## REQUIRED ACTION
Only some lines are wanted. Transcribe, exactly, the lines below from the line with "L to R at position 80, with" up to and including the line with "Biochemist: Is binding".

## Saved entries
Segment Open

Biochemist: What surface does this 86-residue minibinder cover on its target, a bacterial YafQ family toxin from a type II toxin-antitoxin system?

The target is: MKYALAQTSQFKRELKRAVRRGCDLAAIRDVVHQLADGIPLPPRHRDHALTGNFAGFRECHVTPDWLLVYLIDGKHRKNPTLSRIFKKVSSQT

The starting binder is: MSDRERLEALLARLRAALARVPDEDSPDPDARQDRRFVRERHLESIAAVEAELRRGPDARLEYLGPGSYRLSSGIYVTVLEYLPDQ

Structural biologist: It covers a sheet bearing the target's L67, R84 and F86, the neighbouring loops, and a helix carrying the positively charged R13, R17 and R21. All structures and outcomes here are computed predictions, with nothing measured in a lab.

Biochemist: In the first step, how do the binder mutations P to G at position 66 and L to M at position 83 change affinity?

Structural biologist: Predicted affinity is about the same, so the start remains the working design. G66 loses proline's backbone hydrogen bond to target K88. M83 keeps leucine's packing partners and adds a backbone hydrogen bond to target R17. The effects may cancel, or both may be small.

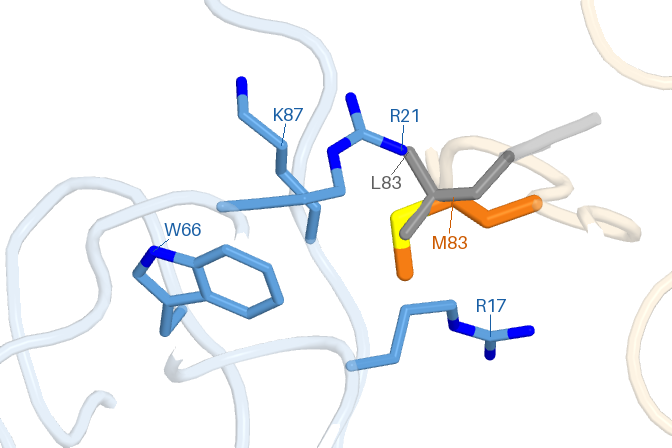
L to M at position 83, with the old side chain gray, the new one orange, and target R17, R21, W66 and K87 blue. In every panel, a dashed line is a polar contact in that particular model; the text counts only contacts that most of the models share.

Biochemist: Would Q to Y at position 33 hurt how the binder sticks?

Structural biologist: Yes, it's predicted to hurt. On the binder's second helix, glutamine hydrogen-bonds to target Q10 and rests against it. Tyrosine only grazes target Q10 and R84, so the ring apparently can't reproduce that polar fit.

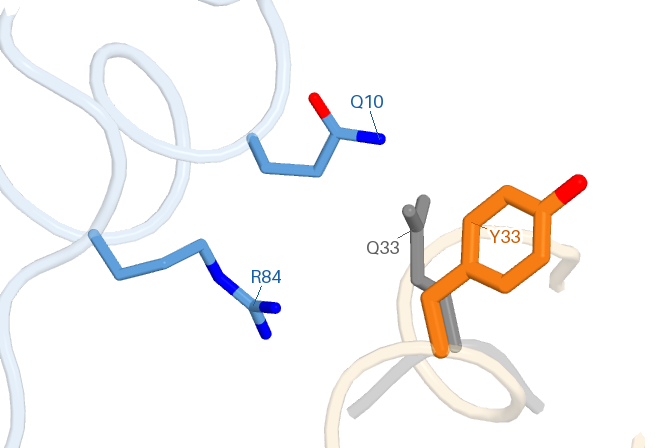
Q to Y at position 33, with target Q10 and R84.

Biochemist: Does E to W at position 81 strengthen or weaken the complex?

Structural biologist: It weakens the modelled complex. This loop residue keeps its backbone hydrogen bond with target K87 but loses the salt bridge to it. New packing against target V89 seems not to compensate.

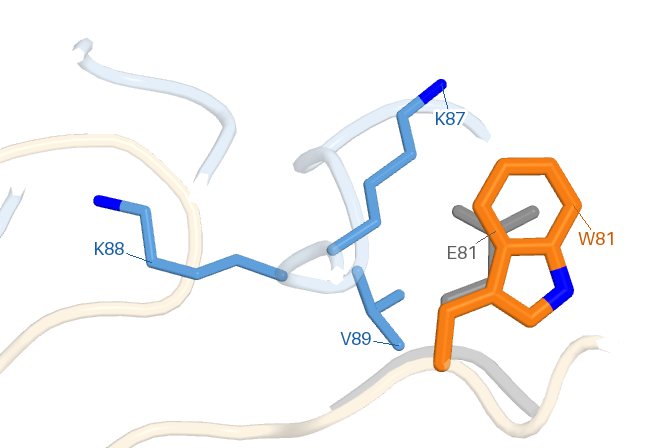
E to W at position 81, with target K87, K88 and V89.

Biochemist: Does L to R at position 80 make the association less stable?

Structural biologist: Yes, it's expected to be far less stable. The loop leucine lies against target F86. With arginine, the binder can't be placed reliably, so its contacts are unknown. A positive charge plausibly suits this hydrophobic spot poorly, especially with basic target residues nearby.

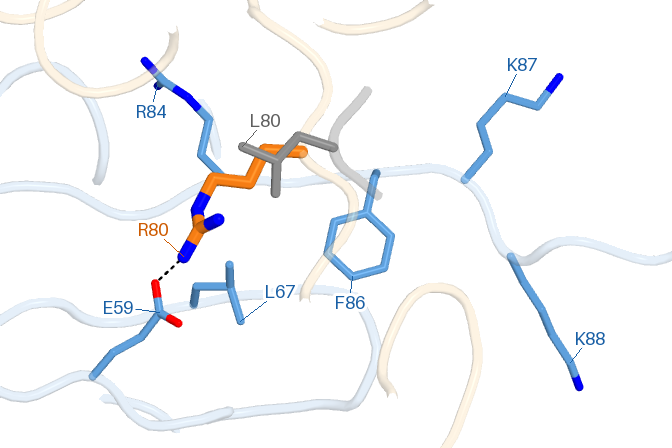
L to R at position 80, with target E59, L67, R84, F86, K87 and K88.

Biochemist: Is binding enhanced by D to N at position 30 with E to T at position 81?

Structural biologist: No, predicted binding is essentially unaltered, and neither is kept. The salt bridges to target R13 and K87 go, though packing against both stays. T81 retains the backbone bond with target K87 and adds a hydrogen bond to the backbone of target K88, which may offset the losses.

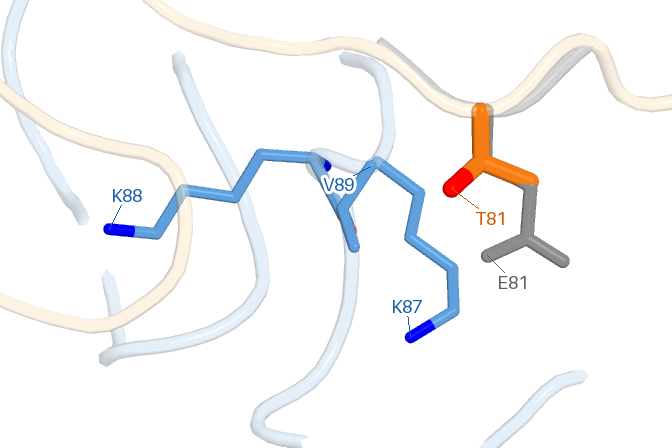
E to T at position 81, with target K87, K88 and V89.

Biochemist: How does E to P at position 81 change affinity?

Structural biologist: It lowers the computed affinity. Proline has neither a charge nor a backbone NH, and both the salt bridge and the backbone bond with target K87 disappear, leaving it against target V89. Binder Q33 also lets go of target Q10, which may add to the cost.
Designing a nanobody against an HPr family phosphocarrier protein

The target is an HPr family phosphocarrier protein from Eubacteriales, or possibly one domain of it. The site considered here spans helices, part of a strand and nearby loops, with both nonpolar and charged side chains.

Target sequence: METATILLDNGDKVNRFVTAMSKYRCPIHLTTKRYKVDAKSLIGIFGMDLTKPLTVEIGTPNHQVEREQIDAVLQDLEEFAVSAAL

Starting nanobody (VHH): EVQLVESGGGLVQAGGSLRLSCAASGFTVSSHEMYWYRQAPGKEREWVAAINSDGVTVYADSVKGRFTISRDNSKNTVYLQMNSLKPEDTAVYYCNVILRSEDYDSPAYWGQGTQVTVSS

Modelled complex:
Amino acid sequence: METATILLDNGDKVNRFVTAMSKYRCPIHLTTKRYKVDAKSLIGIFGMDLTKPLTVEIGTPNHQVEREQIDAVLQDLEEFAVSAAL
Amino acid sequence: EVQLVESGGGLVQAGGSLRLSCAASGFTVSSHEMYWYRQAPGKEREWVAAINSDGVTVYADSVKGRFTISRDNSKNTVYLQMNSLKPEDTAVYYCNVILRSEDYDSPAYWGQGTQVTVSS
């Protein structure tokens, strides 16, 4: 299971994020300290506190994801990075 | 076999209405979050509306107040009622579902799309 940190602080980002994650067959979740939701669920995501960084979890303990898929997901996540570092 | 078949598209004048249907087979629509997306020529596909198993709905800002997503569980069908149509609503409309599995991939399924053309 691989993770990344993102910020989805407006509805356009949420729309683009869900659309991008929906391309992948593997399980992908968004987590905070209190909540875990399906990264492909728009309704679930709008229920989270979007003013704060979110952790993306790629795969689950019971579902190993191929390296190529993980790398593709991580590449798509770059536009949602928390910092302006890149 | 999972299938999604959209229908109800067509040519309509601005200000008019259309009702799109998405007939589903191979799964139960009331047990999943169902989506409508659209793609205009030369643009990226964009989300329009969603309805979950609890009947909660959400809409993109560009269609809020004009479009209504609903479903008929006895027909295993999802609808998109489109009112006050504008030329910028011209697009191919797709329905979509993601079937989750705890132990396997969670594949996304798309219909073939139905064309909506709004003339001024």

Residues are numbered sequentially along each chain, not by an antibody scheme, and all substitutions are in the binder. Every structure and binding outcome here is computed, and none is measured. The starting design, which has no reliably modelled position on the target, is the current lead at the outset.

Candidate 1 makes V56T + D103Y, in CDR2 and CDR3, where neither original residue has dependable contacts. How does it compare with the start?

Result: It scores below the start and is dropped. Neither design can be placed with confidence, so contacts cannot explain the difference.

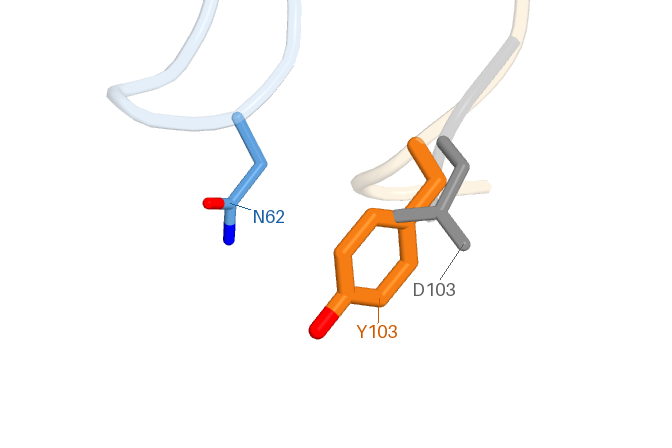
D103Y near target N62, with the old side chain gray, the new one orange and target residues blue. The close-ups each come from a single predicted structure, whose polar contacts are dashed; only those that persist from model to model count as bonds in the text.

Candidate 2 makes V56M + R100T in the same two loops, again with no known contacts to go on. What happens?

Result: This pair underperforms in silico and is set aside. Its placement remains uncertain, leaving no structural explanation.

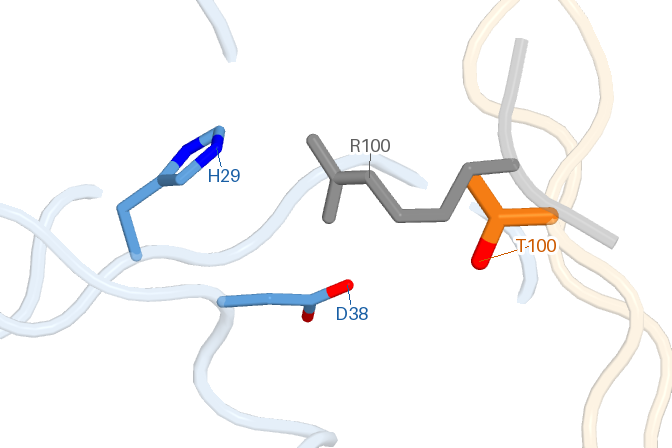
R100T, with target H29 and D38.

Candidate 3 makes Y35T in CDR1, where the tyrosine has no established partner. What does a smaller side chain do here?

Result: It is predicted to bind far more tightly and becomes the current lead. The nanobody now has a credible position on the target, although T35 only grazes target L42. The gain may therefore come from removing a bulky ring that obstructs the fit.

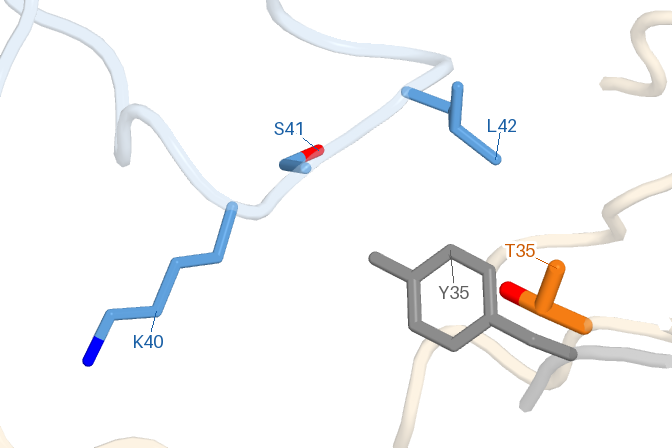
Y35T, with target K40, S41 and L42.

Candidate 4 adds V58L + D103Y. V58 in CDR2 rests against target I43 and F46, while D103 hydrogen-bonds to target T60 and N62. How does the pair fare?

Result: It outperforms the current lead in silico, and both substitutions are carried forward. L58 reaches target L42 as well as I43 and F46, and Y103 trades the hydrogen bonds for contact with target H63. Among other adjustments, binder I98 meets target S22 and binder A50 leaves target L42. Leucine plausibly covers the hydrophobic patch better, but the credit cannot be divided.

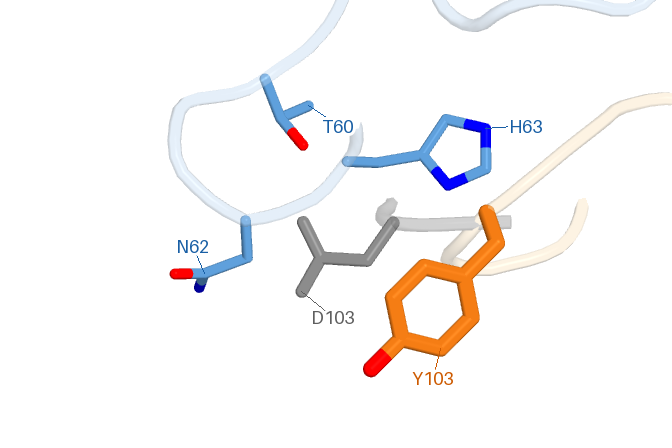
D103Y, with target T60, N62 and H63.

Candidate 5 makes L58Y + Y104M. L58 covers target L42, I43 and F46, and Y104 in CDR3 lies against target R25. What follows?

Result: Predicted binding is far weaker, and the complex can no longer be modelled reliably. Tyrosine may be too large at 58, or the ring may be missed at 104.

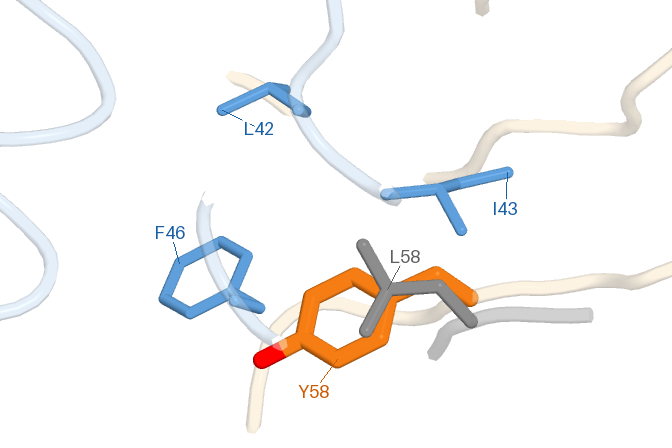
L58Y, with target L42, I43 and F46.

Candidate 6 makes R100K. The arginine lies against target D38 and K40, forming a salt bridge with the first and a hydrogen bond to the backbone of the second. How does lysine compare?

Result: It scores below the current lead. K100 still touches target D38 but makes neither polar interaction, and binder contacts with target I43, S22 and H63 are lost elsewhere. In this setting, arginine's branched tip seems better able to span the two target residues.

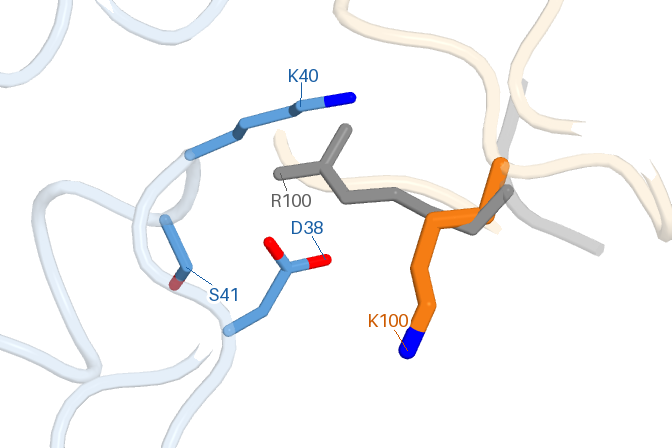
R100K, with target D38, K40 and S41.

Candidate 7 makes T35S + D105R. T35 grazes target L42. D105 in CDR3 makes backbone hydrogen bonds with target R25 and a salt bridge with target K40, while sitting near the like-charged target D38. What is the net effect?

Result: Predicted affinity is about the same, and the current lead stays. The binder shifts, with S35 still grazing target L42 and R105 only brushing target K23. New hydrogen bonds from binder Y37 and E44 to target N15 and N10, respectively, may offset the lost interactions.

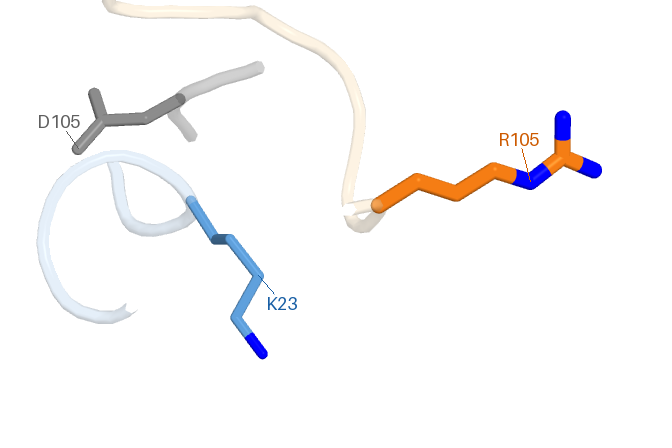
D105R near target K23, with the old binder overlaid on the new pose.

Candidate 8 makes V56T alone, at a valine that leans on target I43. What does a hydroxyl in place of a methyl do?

Segment Closed

## PROBLEM SOLUTION
L to R at position 80, with target E59, L67, R84, F86, K87 and K88.

Biochemist: Is binding enhanced by D to N at position 30 with E to T at position 81?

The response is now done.